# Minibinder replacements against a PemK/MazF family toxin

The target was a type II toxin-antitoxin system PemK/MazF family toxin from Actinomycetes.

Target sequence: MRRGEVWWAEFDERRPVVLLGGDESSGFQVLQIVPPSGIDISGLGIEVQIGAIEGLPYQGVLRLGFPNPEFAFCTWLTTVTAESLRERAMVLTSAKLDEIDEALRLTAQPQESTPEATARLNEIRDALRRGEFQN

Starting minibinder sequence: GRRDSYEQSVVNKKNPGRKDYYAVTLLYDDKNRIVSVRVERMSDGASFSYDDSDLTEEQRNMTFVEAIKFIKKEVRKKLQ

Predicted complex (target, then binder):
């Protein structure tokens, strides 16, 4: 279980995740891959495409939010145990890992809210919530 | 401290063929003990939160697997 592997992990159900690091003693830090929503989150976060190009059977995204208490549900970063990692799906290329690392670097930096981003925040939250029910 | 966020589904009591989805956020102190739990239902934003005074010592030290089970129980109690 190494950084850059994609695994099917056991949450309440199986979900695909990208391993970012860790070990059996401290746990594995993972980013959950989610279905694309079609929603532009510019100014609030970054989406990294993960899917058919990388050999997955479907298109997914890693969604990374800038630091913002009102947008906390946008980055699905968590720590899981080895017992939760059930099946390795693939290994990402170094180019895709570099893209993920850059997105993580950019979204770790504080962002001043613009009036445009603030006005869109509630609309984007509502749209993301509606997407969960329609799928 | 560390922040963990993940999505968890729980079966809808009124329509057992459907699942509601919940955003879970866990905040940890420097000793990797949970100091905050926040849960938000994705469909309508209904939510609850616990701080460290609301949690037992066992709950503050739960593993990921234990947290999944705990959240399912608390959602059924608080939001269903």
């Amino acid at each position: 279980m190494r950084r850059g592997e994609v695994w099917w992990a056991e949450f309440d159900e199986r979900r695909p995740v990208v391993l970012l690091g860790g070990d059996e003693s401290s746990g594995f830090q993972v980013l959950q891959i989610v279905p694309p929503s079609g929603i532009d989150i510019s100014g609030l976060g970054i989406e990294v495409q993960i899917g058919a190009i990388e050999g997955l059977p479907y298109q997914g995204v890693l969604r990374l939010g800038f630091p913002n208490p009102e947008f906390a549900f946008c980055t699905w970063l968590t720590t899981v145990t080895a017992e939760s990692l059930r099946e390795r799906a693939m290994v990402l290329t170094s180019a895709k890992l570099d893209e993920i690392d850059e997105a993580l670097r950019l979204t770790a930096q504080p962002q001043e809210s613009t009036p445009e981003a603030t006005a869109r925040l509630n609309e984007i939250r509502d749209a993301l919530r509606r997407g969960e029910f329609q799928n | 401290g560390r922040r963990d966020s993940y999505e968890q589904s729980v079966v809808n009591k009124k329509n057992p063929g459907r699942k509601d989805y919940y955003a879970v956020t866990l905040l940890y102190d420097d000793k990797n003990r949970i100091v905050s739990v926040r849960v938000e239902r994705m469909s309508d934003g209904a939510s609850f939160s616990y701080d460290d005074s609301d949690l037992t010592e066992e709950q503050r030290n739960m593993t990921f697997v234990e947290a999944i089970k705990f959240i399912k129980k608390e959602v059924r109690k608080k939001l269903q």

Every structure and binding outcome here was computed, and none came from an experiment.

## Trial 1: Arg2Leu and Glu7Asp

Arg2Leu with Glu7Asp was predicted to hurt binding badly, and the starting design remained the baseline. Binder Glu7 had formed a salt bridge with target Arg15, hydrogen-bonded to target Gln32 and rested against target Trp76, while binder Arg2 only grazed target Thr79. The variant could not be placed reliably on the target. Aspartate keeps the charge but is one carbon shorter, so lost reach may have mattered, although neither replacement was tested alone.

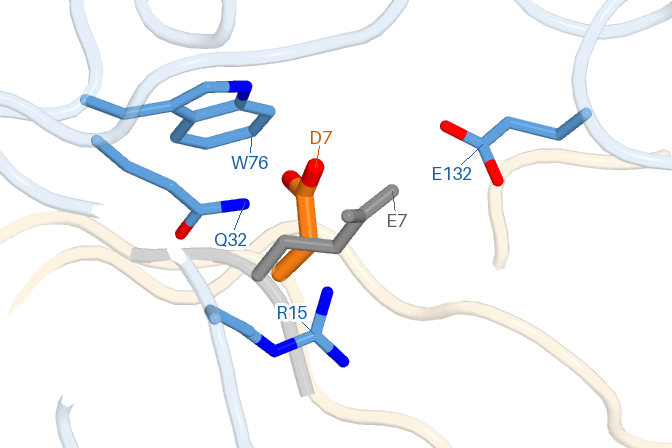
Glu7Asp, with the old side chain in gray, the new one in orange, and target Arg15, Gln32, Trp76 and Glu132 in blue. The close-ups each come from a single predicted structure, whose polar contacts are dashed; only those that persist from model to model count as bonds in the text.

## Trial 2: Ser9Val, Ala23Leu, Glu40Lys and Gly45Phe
+--
Aim of the exercise - With the line containing "Glu7Asp, with the" as the first and the last line of the data as the final one, copy every line between them exactly, those two included.

Solution to this task -
Glu7Asp, with the old side chain in gray, the new one in orange, and target Arg15, Gln32, Trp76 and Glu132 in blue. The close-ups each come from a single predicted structure, whose polar contacts are dashed; only those that persist from model to model count as bonds in the text.

## Trial 2: Ser9Val, Ala23Leu, Glu40Lys and Gly45Phe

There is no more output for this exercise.